(Dataset excerpts)
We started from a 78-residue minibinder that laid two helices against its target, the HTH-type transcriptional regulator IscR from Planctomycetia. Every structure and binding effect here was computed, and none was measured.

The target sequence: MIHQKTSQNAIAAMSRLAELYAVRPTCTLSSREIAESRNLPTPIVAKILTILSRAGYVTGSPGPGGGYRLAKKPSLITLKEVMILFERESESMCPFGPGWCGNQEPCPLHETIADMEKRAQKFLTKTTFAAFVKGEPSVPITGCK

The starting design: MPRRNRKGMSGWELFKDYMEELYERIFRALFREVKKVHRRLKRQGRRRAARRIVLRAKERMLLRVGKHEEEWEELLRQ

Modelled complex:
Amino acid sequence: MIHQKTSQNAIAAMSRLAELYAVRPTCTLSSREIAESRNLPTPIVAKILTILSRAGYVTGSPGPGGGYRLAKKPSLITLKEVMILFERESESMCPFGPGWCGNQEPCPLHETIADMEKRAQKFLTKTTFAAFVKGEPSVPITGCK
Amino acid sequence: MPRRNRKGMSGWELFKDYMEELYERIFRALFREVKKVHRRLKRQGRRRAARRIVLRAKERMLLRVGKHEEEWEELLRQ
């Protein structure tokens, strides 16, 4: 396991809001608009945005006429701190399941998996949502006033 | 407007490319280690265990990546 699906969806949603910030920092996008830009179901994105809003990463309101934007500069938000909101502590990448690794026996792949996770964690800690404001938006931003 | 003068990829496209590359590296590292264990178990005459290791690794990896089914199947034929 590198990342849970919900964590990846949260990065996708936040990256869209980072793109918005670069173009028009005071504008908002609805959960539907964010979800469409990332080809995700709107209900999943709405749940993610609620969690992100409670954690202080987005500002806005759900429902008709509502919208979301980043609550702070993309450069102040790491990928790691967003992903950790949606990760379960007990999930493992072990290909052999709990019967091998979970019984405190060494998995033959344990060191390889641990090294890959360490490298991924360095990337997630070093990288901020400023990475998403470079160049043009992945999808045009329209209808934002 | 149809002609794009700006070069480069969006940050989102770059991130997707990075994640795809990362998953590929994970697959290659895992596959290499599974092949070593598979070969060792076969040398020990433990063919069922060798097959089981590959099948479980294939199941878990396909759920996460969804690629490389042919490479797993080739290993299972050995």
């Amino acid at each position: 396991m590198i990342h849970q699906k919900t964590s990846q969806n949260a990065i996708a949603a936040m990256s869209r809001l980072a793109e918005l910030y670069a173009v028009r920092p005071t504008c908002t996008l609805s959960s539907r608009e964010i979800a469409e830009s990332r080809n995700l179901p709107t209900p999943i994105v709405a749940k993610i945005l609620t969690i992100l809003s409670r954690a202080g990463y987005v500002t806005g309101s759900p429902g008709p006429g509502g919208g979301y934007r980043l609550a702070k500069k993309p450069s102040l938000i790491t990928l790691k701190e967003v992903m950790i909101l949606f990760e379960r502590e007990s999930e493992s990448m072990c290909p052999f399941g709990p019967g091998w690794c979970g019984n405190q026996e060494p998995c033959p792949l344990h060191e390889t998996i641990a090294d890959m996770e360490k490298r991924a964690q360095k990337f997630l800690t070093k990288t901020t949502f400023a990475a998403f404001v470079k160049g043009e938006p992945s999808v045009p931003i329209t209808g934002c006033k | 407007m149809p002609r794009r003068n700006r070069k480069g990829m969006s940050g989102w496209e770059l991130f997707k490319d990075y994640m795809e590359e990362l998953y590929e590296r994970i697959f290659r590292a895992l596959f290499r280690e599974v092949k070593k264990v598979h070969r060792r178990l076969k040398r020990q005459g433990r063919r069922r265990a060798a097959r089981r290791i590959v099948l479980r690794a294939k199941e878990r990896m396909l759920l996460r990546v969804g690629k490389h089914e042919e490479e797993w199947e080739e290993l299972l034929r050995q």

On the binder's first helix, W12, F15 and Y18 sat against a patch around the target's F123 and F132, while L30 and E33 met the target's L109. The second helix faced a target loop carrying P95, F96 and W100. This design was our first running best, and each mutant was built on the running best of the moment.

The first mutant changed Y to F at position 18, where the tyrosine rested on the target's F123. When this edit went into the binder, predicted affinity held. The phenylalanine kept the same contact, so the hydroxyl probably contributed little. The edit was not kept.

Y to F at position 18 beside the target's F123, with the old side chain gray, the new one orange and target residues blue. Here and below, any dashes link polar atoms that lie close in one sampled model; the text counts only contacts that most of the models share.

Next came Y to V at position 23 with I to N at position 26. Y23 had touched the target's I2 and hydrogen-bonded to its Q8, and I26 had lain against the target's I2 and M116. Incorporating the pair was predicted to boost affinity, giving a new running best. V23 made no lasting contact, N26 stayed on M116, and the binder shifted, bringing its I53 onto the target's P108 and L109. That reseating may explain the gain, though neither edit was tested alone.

◆ Task to carry out
Please copy the data above in its entirety, exactly as written.

◆ Response area
We started from a 78-residue minibinder that laid two helices against its target, the HTH-type transcriptional regulator IscR from Planctomycetia. Every structure and binding effect here was computed, and none was measured.

The target sequence: MIHQKTSQNAIAAMSRLAELYAVRPTCTLSSREIAESRNLPTPIVAKILTILSRAGYVTGSPGPGGGYRLAKKPSLITLKEVMILFERESESMCPFGPGWCGNQEPCPLHETIADMEKRAQKFLTKTTFAAFVKGEPSVPITGCK

The starting design: MPRRNRKGMSGWELFKDYMEELYERIFRALFREVKKVHRRLKRQGRRRAARRIVLRAKERMLLRVGKHEEEWEELLRQ

Modelled complex:
Amino acid sequence: MIHQKTSQNAIAAMSRLAELYAVRPTCTLSSREIAESRNLPTPIVAKILTILSRAGYVTGSPGPGGGYRLAKKPSLITLKEVMILFERESESMCPFGPGWCGNQEPCPLHETIADMEKRAQKFLTKTTFAAFVKGEPSVPITGCK
Amino acid sequence: MPRRNRKGMSGWELFKDYMEELYERIFRALFREVKKVHRRLKRQGRRRAARRIVLRAKERMLLRVGKHEEEWEELLRQ
């Protein structure tokens, strides 16, 4: 396991809001608009945005006429701190399941998996949502006033 | 407007490319280690265990990546 699906969806949603910030920092996008830009179901994105809003990463309101934007500069938000909101502590990448690794026996792949996770964690800690404001938006931003 | 003068990829496209590359590296590292264990178990005459290791690794990896089914199947034929 590198990342849970919900964590990846949260990065996708936040990256869209980072793109918005670069173009028009005071504008908002609805959960539907964010979800469409990332080809995700709107209900999943709405749940993610609620969690992100409670954690202080987005500002806005759900429902008709509502919208979301980043609550702070993309450069102040790491990928790691967003992903950790949606990760379960007990999930493992072990290909052999709990019967091998979970019984405190060494998995033959344990060191390889641990090294890959360490490298991924360095990337997630070093990288901020400023990475998403470079160049043009992945999808045009329209209808934002 | 149809002609794009700006070069480069969006940050989102770059991130997707990075994640795809990362998953590929994970697959290659895992596959290499599974092949070593598979070969060792076969040398020990433990063919069922060798097959089981590959099948479980294939199941878990396909759920996460969804690629490389042919490479797993080739290993299972050995």
């Amino acid at each position: 396991m590198i990342h849970q699906k919900t964590s990846q969806n949260a990065i996708a949603a936040m990256s869209r809001l980072a793109e918005l910030y670069a173009v028009r920092p005071t504008c908002t996008l609805s959960s539907r608009e964010i979800a469409e830009s990332r080809n995700l179901p709107t209900p999943i994105v709405a749940k993610i945005l609620t969690i992100l809003s409670r954690a202080g990463y987005v500002t806005g309101s759900p429902g008709p006429g509502g919208g979301y934007r980043l609550a702070k500069k993309p450069s102040l938000i790491t990928l790691k701190e967003v992903m950790i909101l949606f990760e379960r502590e007990s999930e493992s990448m072990c290909p052999f399941g709990p019967g091998w690794c979970g019984n405190q026996e060494p998995c033959p792949l344990h060191e390889t998996i641990a090294d890959m996770e360490k490298r991924a964690q360095k990337f997630l800690t070093k990288t901020t949502f400023a990475a998403f404001v470079k160049g043009e938006p992945s999808v045009p931003i329209t209808g934002c006033k | 407007m149809p002609r794009r003068n700006r070069k480069g990829m969006s940050g989102w496209e770059l991130f997707k490319d990075y994640m795809e590359e990362l998953y590929e590296r994970i697959f290659r590292a895992l596959f290499r280690e599974v092949k070593k264990v598979h070969r060792r178990l076969k040398r020990q005459g433990r063919r069922r265990a060798a097959r089981r290791i590959v099948l479980r690794a294939k199941e878990r990896m396909l759920l996460r990546v969804g690629k490389h089914e042919e490479e797993w199947e080739e290993l299972l034929r050995q």

On the binder's first helix, W12, F15 and Y18 sat against a patch around the target's F123 and F132, while L30 and E33 met the target's L109. The second helix faced a target loop carrying P95, F96 and W100. This design was our first running best, and each mutant was built on the running best of the moment.

The first mutant changed Y to F at position 18, where the tyrosine rested on the target's F123. When this edit went into the binder, predicted affinity held. The phenylalanine kept the same contact, so the hydroxyl probably contributed little. The edit was not kept.

Y to F at position 18 beside the target's F123, with the old side chain gray, the new one orange and target residues blue. Here and below, any dashes link polar atoms that lie close in one sampled model; the text counts only contacts that most of the models share.

Next came Y to V at position 23 with I to N at position 26. Y23 had touched the target's I2 and hydrogen-bonded to its Q8, and I26 had lain against the target's I2 and M116. Incorporating the pair was predicted to boost affinity, giving a new running best. V23 made no lasting contact, N26 stayed on M116, and the binder shifted, bringing its I53 onto the target's P108 and L109. That reseating may explain the gain, though neither edit was tested alone.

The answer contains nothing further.